----- DATA UNDER STUDY -----

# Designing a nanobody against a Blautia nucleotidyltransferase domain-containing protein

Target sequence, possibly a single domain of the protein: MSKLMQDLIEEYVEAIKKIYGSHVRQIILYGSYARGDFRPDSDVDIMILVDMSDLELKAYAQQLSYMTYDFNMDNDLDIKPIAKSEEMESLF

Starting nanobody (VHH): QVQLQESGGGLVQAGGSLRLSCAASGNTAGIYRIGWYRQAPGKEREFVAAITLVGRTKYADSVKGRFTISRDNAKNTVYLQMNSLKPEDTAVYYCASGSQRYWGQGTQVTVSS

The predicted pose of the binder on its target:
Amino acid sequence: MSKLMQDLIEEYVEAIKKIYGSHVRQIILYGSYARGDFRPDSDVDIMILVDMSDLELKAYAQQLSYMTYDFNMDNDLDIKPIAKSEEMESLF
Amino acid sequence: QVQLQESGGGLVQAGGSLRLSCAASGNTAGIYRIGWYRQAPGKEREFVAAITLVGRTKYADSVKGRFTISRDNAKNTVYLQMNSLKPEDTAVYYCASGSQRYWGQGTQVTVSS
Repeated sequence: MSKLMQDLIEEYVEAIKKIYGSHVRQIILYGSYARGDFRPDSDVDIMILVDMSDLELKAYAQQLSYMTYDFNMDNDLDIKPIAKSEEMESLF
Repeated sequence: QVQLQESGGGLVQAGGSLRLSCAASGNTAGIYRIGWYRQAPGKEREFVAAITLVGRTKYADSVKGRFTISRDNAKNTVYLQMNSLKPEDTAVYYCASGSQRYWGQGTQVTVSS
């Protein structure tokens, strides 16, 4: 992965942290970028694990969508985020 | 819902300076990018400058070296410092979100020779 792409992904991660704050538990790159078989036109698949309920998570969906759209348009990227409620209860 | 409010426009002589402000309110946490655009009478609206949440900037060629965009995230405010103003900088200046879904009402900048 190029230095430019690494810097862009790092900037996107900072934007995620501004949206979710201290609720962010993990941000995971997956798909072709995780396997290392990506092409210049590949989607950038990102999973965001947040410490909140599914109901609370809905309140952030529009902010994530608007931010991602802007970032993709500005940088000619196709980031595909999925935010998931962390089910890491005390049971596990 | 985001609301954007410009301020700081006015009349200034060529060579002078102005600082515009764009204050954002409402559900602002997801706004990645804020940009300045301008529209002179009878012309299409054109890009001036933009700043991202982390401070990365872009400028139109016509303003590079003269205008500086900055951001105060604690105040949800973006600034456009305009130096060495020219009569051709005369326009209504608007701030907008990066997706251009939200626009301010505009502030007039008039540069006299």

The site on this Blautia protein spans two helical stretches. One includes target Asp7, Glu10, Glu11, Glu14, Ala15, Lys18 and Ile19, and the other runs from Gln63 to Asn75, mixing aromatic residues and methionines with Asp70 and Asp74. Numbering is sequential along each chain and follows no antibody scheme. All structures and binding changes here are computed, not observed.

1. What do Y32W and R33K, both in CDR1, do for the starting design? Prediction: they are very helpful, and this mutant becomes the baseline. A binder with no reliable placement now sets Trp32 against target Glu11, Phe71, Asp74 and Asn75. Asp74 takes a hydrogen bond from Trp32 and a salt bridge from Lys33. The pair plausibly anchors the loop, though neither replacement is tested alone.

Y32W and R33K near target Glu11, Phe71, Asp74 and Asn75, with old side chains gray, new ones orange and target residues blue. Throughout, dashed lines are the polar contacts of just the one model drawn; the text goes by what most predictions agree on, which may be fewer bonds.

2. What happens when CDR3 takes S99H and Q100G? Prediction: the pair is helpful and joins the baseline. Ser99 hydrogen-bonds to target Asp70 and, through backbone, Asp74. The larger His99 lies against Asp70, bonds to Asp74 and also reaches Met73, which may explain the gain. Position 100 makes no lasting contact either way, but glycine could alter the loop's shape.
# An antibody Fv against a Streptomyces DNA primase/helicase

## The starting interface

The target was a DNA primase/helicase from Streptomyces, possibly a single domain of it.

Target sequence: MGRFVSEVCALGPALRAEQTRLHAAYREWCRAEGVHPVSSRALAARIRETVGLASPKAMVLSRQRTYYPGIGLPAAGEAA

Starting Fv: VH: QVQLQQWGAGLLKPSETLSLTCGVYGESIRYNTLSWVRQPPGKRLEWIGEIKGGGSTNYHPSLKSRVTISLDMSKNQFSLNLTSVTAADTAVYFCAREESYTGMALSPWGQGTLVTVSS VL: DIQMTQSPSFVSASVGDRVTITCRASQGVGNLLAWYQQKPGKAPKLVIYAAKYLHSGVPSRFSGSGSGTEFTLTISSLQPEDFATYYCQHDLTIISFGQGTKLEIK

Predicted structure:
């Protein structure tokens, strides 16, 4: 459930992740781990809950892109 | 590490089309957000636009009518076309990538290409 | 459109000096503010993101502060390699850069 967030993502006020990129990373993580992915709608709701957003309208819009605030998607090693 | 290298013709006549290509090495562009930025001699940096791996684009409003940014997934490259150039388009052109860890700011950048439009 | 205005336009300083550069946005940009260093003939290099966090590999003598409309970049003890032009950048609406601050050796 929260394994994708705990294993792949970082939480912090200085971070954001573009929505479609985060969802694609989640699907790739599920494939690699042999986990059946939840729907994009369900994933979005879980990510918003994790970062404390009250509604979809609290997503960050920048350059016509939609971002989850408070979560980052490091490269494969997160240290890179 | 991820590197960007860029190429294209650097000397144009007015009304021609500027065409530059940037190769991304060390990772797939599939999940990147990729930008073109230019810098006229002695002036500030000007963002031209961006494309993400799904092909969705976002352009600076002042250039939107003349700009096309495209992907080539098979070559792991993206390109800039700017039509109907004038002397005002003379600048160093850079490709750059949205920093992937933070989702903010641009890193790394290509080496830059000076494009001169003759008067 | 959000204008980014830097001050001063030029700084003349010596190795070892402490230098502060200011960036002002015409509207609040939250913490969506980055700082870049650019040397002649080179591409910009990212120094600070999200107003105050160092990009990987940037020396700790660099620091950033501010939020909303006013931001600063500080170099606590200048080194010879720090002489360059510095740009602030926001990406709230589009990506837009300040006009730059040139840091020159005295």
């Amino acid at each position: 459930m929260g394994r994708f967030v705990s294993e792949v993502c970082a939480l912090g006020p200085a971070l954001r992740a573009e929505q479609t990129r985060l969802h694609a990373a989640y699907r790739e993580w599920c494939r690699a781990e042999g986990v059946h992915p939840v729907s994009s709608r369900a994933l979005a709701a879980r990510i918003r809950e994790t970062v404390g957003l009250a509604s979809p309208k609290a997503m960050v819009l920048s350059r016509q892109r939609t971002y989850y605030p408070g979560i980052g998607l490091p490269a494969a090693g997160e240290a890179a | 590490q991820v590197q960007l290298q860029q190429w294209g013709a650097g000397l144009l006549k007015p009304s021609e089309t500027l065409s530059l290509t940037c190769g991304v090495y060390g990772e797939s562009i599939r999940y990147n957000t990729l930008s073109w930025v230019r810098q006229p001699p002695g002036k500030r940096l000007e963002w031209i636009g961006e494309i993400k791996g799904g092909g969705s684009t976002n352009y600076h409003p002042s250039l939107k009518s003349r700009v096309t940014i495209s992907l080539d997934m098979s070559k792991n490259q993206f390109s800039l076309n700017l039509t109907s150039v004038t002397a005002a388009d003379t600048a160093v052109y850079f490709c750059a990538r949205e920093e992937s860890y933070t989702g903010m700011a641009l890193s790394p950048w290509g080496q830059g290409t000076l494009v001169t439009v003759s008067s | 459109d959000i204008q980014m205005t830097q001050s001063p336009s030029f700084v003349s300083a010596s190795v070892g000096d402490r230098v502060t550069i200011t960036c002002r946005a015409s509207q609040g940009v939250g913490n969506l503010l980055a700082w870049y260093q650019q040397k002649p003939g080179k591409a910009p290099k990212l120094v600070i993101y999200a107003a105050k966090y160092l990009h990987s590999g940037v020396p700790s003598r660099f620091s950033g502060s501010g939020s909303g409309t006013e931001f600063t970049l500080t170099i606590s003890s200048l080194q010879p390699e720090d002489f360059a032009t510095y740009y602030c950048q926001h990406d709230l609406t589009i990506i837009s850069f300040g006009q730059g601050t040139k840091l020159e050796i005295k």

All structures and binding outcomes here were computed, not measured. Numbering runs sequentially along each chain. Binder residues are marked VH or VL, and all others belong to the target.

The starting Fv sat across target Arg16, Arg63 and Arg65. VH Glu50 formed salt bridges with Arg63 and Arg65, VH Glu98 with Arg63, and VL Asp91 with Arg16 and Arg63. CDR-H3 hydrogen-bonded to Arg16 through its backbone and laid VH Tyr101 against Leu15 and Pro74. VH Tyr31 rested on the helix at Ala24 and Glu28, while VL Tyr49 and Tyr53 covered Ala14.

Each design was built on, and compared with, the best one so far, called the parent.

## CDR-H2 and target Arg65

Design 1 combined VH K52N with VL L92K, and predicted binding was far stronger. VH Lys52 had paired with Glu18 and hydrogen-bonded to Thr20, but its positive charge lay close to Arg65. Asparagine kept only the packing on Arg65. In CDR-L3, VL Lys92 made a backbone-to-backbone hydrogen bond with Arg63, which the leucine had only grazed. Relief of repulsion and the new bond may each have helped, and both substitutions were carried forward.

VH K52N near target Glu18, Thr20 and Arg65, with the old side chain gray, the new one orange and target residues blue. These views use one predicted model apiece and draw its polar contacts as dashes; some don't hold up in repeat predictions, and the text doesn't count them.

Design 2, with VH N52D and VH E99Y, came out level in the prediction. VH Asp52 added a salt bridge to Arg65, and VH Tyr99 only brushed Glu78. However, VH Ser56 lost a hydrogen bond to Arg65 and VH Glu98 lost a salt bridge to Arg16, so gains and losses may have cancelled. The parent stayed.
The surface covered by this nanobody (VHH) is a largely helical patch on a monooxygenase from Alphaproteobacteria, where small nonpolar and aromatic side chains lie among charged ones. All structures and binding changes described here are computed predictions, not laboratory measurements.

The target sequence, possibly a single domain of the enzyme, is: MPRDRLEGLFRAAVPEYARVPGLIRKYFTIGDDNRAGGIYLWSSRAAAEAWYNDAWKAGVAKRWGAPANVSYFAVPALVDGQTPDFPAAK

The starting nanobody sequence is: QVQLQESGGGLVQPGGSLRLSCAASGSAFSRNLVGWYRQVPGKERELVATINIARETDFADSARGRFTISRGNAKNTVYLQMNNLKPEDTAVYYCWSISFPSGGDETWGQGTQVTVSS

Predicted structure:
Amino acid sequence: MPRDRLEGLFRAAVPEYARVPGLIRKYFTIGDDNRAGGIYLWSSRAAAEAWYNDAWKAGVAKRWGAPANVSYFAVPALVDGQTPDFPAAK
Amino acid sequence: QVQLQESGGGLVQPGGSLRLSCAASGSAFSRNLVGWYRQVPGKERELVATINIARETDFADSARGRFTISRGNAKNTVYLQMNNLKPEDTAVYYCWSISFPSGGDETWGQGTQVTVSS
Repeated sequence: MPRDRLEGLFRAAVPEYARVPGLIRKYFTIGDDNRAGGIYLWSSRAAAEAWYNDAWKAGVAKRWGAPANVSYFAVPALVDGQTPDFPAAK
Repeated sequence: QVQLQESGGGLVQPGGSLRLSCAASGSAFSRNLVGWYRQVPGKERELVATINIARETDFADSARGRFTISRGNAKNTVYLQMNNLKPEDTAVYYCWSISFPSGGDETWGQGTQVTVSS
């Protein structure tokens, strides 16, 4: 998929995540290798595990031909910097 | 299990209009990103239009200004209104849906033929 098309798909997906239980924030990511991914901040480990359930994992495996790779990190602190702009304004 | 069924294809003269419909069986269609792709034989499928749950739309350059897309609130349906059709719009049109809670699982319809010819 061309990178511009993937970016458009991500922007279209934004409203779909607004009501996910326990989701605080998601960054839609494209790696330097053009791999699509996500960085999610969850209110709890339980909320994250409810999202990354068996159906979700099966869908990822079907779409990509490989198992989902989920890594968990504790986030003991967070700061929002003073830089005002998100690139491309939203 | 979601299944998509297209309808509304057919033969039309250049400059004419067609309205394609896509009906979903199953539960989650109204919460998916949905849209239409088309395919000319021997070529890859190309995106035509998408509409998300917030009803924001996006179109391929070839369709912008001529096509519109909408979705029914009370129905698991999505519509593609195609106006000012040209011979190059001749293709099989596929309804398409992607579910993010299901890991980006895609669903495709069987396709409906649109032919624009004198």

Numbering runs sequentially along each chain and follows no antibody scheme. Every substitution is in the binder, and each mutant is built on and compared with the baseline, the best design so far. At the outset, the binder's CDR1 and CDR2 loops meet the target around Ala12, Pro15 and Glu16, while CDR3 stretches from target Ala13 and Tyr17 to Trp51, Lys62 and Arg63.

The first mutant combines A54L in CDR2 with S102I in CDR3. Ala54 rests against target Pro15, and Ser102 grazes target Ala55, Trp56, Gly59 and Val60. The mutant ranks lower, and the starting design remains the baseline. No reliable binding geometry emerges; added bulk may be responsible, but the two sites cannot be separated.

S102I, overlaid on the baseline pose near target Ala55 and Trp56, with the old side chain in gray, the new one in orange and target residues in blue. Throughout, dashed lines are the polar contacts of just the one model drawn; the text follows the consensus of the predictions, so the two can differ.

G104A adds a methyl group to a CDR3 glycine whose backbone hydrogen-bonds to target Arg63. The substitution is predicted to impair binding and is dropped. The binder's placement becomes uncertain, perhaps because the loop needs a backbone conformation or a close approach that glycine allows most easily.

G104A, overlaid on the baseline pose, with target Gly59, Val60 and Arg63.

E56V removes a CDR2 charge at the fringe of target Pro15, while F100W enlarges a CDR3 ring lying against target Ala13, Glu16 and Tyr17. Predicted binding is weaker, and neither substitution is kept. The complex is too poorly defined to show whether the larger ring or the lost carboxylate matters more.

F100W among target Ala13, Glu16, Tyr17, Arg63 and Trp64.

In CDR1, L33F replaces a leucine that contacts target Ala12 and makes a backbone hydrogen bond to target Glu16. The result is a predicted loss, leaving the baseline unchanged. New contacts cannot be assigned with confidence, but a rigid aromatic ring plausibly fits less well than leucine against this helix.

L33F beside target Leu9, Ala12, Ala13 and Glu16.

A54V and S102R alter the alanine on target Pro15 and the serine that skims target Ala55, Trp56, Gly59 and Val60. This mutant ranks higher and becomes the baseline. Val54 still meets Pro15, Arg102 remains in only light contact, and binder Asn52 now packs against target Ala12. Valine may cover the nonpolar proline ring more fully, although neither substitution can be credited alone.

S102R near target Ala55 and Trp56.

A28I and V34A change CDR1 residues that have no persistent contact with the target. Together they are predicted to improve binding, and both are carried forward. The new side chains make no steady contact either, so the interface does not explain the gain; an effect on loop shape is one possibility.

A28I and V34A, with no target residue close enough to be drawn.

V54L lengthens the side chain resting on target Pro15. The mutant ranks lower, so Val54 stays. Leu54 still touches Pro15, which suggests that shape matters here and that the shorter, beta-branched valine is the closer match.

-----

**EXERCISE DETAILS:** For the word "domain", find all matching lines in the entries above and copy them out.

**TASK RESULT:**
# Designing a nanobody against a Blautia nucleotidyltransferase domain-containing protein
Target sequence, possibly a single domain of the protein: MSKLMQDLIEEYVEAIKKIYGSHVRQIILYGSYARGDFRPDSDVDIMILVDMSDLELKAYAQQLSYMTYDFNMDNDLDIKPIAKSEEMESLF
The target was a DNA primase/helicase from Streptomyces, possibly a single domain of it.
The target sequence, possibly a single domain of the enzyme, is: MPRDRLEGLFRAAVPEYARVPGLIRKYFTIGDDNRAGGIYLWSSRAAAEAWYNDAWKAGVAKRWGAPANVSYFAVPALVDGQTPDFPAAK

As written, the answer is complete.